Set-up. Let $G$ be a (simple) graph. Given a tree $T$, let us define: $$ a_{T}(G) = \text{number of subgraphs of } G \text{ that are isomorphic to } T $$ If $T$ and $T'$ are isomorphic, then of course $a_{T}(G)=a_{T'}(G)$. Therefore, we only need to consider isomorphism classes of trees when defining this invariant.
Question. Suppose $G$ and $H$ are two graphs. Suppose that $a_{T}(G)=a_{T}(H)$ holds for every tree $T$. Does it follow that $G$ and $H$ are isomorphic? Answered in the negative by Benjamin Baily.
Updated question. Suppose $G$ and $H$ are two connected graphs. Suppose that $a_{T}(G)=a_{T}(H)$ holds for every tree $T$. Does it follow that $G$ and $H$ are isomorphic?
Context. The basic invariants of $G$ are the number of vertices and the number of edges. Since vertices can be thought of trees (namely, a tree with 1 vertex) and edges can also be thought of trees (namely, a tree with 2 vertices), one is inclined to count other types of trees contained in $G$. This hopefully motivates the problem above.
Remark. I decided to include the tag [examples-counterexamples], just in case my question has a negative answer. If that is the case, I would love to see an explicit counterexample involving a pair of non-isomorphic graphs sharing this invariant for all trees.
Counterexample:
First, note that $a_T(G_1) + a_T(G_2) = a_T(G_1\sqcup G_2)$.
Second, note that the only subtrees of cycle graphs and path graphs are paths. If $G$ is a path or cycle, the complete list of trees contained in $G$ is therefore contained in $\{P_1, \dots, P_{|V(G)|}\}.$ We can therefore identify a cycle or path graph $G$ with a vector $v_G = (a_1,\dots, a_n)$ where $a_i = a_{P_i}(G)$ and $n = |V(G)|$. Note that $v_{P_1} = (1,0, 0), v_{P_2} = (2,1, 0),v_{P_3} = (3, 2, 1)$, $v_{C_3} = (3,3,3)$. These vectors are linearly dependent; in particular, $3v_{P_2} + v_{C_3} = 3v_{P_3}$. It follows that $P_2^{\sqcup 3}\sqcup C_3$ and $P_3^{\sqcup 3}$ have the same tree multisets, but these two graphs have a different number of connected components.

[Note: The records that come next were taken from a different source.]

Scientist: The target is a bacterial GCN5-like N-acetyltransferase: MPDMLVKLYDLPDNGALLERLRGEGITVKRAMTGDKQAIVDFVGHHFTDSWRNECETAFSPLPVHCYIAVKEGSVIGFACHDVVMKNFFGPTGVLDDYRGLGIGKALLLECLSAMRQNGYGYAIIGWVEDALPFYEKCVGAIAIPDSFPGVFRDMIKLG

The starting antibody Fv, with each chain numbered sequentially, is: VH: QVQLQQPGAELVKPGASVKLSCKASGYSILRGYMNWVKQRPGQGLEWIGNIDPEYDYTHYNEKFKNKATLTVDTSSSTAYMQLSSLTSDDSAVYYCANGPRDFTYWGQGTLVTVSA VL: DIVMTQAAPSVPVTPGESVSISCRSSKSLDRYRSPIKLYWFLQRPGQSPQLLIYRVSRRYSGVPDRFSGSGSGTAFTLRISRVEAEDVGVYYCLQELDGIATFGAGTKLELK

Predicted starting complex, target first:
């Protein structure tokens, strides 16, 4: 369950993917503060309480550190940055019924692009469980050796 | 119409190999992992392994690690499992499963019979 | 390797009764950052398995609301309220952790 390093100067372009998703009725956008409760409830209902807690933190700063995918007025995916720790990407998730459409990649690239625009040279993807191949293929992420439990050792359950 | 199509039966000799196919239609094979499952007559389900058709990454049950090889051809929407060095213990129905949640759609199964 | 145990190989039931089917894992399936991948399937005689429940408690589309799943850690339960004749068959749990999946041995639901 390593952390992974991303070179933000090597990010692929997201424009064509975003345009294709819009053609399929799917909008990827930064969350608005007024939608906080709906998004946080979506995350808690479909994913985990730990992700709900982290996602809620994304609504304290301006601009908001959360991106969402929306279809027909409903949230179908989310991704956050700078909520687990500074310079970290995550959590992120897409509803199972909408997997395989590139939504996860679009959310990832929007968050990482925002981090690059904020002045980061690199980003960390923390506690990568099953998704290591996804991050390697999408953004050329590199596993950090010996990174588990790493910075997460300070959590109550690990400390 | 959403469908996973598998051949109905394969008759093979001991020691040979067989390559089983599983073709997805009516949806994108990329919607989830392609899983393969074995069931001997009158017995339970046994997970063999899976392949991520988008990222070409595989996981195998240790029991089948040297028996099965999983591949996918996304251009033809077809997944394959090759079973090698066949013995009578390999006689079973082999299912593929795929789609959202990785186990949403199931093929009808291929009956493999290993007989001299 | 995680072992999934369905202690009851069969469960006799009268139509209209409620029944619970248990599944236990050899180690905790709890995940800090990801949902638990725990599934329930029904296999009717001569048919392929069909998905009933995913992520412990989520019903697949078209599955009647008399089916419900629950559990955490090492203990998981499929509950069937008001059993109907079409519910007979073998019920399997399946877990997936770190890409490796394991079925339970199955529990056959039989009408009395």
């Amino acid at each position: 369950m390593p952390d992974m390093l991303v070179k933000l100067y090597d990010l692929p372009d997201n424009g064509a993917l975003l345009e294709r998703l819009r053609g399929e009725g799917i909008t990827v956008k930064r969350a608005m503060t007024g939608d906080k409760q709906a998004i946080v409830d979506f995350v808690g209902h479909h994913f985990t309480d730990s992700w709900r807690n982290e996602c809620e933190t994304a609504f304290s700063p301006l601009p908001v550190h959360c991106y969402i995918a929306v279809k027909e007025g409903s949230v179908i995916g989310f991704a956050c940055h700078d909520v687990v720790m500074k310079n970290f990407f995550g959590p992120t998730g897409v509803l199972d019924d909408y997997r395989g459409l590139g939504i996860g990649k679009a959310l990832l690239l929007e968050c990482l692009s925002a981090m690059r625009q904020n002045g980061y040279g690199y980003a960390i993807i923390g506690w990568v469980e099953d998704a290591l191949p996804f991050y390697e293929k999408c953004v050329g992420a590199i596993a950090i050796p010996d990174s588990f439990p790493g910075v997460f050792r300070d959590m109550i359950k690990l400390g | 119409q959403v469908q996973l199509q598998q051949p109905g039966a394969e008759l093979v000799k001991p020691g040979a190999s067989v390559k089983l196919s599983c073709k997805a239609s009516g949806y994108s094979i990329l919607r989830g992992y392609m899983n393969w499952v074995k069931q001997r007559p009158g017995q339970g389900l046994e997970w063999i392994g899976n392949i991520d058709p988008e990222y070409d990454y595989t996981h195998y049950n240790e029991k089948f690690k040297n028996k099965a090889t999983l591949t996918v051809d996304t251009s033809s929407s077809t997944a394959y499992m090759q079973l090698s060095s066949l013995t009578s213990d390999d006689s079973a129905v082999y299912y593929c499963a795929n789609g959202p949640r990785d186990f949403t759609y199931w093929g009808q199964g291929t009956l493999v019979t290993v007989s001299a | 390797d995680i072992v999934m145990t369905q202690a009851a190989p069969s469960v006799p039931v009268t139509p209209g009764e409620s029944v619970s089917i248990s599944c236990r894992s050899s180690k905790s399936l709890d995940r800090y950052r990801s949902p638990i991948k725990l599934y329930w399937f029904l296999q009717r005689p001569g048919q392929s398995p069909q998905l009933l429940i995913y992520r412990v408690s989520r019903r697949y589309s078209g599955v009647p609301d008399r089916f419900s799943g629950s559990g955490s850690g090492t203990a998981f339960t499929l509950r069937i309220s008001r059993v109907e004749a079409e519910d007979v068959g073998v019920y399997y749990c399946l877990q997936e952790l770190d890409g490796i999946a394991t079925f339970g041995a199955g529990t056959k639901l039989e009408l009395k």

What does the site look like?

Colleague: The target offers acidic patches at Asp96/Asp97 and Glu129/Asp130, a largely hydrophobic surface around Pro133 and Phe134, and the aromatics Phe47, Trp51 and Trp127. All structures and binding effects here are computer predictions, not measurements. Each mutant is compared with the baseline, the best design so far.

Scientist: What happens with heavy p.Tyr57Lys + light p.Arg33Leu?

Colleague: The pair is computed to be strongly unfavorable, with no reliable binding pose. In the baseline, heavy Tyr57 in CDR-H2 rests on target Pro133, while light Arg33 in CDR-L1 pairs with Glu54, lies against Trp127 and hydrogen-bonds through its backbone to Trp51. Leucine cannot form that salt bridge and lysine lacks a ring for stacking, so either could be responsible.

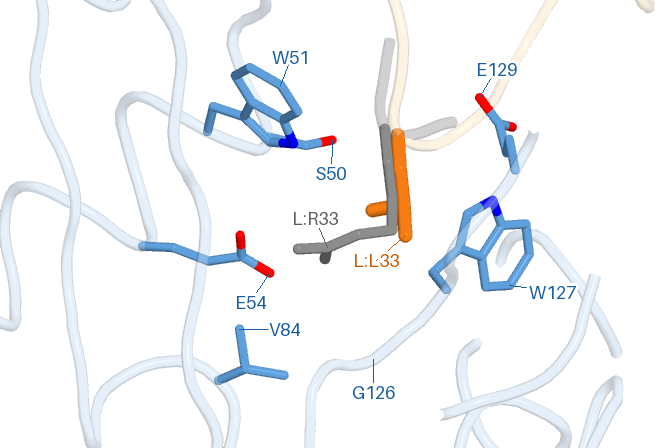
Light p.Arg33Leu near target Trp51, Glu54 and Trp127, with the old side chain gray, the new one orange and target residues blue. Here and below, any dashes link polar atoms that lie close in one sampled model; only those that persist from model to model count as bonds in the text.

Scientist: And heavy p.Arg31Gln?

In general, more counterexamples can be constructed by considering disjoint unions of path graphs and cycle graphs, since there are $2n-2$ paths/cycles to choose from among the graphs whose only subtrees are $P_1,\dots, P_n$.
These counterexamples are completely ruined if, instead of counting subtrees, we count subforests. Perhaps this conjecture can still be proven if we consider those instead, though I do wonder whether a similar issue will arise: perhaps there are too many graphs and not enough forests for the multisets to be all distinct.
Edit: accidentally wrote $P_2$ instead of $P_3$ in a few places.